YKS tercih döneminin başlamasıyla hayallerindeki bölümü okuyabilmek ve iyi birer üniversiteye kayıt olabilmek için tercihlerini yapmaya başlayan öğrencilerin bu süreçte yüksek heyecan ve stres yaşadığını belirten SANKO Üniversitesi Rehberlik ve Psikolojik Danışma Hizmetleri Uzm. Klinik Psikoloğu Işıl Afat Kolukısa,“Öğrencilerin vereceği kararlar kendi hedeflerine yönelik olsun. Baskı altında verilen bir karar olmasın” şeklinde konuştu.
"ÜZERLERİNDE ÇOK BASKI OLUYOR"
Sınav puanlarının bazı öğrencilerin beklentilerini karşılamadığını, bu nedenle tercihlerini yaparken ailelerin duruma dahil olduğunu söyleyen psikolog, "Tercih dönemlerinde öğrencilerin üzerinde çok fazla baskı oluyor. Öğrenciler, kendi hedeflerini mi gerçekleştirecekler yoksa ailelerinin istedikleri bölümleri mi tercih edecekleri konusunda ikilimde kalarak duygu durum bozukluğu yaşıyor” dedi.

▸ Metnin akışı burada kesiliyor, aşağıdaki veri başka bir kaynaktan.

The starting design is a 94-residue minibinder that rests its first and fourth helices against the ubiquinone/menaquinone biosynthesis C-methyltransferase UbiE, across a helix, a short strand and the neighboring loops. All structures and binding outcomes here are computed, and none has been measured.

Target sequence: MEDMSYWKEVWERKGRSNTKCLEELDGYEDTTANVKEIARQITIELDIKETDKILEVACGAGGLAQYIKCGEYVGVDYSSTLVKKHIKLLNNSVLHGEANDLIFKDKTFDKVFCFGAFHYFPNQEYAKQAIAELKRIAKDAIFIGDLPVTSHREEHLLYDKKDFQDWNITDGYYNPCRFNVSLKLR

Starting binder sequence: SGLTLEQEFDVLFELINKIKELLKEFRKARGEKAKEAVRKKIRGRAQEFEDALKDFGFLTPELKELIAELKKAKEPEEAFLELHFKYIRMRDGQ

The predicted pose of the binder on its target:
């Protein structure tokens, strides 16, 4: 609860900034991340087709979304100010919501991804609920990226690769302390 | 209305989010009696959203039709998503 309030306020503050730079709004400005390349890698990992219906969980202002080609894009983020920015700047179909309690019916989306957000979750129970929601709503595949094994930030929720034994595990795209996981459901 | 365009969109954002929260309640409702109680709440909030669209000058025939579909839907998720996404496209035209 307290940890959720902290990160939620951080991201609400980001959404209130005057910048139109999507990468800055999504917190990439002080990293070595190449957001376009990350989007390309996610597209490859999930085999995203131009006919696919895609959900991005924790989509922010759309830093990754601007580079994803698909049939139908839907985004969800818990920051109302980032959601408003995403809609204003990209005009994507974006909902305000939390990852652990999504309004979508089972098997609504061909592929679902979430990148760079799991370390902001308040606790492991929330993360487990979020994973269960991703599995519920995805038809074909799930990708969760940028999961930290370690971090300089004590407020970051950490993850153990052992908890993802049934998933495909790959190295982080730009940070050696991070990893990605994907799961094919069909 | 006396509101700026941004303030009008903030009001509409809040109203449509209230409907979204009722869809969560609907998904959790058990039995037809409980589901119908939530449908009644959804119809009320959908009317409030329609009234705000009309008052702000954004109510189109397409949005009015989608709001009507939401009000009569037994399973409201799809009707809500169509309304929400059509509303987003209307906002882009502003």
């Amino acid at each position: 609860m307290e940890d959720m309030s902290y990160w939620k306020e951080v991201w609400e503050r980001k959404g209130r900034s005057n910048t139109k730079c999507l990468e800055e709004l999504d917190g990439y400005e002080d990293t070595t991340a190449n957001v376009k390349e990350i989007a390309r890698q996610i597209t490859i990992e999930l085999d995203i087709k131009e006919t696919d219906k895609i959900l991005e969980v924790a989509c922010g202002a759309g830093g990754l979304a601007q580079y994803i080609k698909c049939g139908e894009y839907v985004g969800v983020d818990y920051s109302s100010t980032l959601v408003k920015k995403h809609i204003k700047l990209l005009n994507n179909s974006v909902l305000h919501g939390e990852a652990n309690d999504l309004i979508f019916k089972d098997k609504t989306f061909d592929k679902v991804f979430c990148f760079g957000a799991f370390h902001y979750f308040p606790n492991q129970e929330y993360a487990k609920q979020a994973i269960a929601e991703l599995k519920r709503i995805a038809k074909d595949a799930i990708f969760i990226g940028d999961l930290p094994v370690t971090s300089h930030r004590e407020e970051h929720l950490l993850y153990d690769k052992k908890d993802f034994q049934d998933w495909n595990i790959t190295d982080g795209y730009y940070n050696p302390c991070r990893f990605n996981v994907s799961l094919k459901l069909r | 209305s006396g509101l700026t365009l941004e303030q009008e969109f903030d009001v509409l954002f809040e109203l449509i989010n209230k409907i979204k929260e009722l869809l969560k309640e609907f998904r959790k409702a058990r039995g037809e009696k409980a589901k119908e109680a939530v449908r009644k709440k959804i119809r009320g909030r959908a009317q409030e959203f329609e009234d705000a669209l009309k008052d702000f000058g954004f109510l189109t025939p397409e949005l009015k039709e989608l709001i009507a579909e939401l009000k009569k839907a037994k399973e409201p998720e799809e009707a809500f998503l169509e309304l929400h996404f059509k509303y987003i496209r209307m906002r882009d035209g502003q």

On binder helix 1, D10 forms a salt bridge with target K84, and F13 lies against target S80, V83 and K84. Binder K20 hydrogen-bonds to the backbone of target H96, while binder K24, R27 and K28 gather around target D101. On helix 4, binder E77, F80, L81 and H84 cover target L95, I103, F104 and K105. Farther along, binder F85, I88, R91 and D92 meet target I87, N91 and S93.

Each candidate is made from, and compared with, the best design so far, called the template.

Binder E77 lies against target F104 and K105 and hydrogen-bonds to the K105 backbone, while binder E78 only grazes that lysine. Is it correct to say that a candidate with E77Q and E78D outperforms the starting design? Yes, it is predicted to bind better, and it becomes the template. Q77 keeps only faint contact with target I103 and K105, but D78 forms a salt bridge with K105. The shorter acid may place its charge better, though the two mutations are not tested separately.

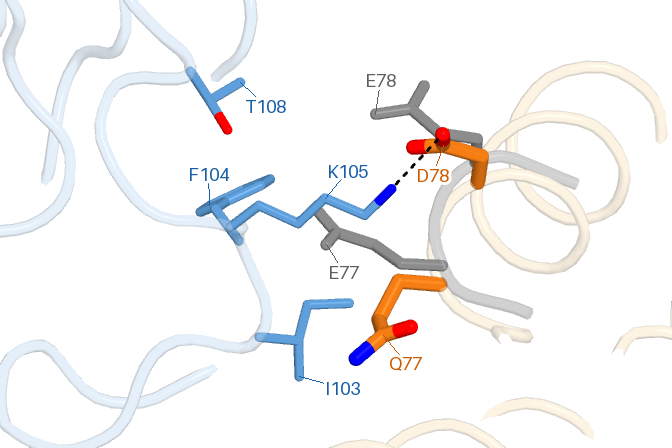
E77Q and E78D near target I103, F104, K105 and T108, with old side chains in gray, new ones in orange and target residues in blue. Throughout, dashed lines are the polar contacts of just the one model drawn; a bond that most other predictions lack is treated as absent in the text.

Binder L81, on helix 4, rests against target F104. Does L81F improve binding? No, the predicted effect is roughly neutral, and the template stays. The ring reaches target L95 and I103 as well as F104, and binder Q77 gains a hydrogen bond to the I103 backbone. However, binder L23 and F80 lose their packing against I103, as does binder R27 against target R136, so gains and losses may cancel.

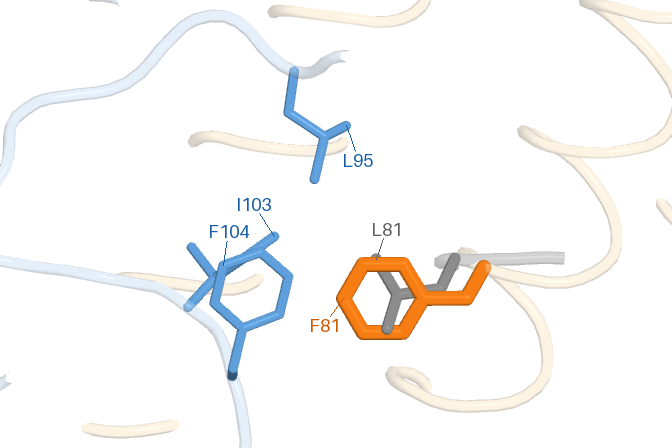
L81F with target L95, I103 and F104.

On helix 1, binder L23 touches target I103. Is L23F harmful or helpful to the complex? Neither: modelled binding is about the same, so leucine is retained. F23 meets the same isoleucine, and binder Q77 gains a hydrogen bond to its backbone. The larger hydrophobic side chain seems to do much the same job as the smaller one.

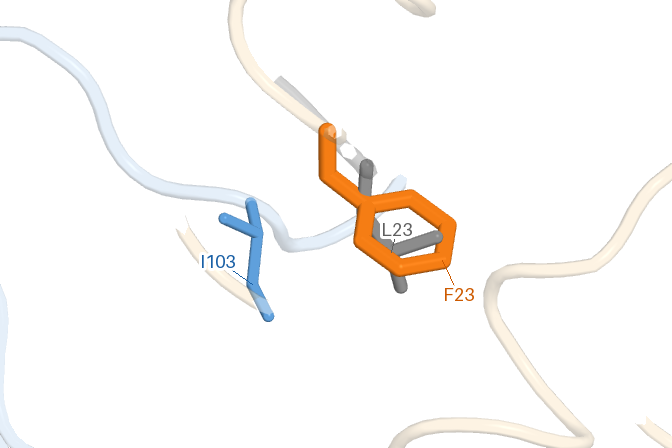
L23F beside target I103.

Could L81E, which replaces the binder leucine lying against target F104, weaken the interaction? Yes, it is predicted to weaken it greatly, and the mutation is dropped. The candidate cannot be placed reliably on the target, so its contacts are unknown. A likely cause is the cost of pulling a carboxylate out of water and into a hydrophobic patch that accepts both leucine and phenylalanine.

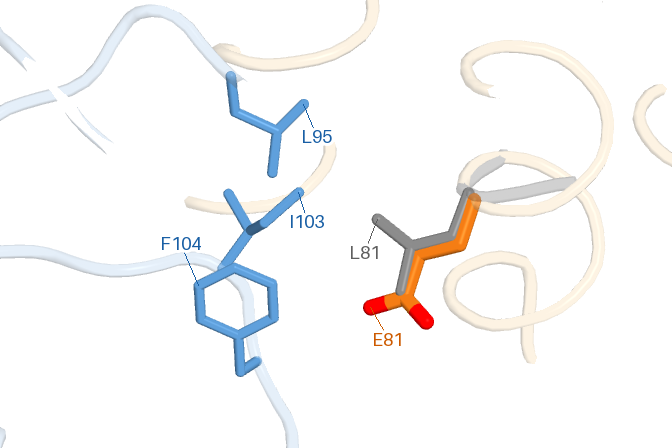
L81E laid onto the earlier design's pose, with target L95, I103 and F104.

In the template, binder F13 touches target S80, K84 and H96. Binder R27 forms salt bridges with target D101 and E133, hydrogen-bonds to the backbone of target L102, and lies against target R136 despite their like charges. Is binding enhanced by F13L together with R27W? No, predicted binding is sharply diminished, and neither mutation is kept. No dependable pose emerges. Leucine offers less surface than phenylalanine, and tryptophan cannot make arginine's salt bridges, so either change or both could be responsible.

Öğrencilerin tercih listelerini hazırlarken derin bir kaygı ve ileri derecede stres yaşadıklarını hatırlatan Kolukısa ayrıca, “Öğrenciler, tercih ve sınav dönemi ile sınav sonrası stres ve duygularını ifade edemedikleri için öfkeli oluyorlar. Küçük yaşlardan itibaren aile ve çevre sürekli çocuklara hangi mesleği seçecekleri, ne olacakları konusunda sorular yönelterek üzerlerinde baskı oluşturuyorlar. İçten içe oluşan baskı sonucu öğrenci de ne yapacağı konusunda çok yoğun bir kaygı içerisine giriyor. Öğrencilerin yaşadığı kaygı, tercihi ve sonrasını düşünerek yaşanan kaygı. Bir tercih yapacaklar ama bu tercihin sonunda kendilerini nerede neyin beklediğini, iyi bir iş imkanına sahip olma kaygısını taşırlar. İlk defa ailesinden ayrı kalacak öğrencilerin yalnızlık korkusuyla baş edip edemeyeceği, beklentisinin gerçekleşip gerçekleşmeyeceği gibi konular öğrenciyi kocaman bir gelecek kaygısına sürüklüyor.” ifadelerine yer verdi.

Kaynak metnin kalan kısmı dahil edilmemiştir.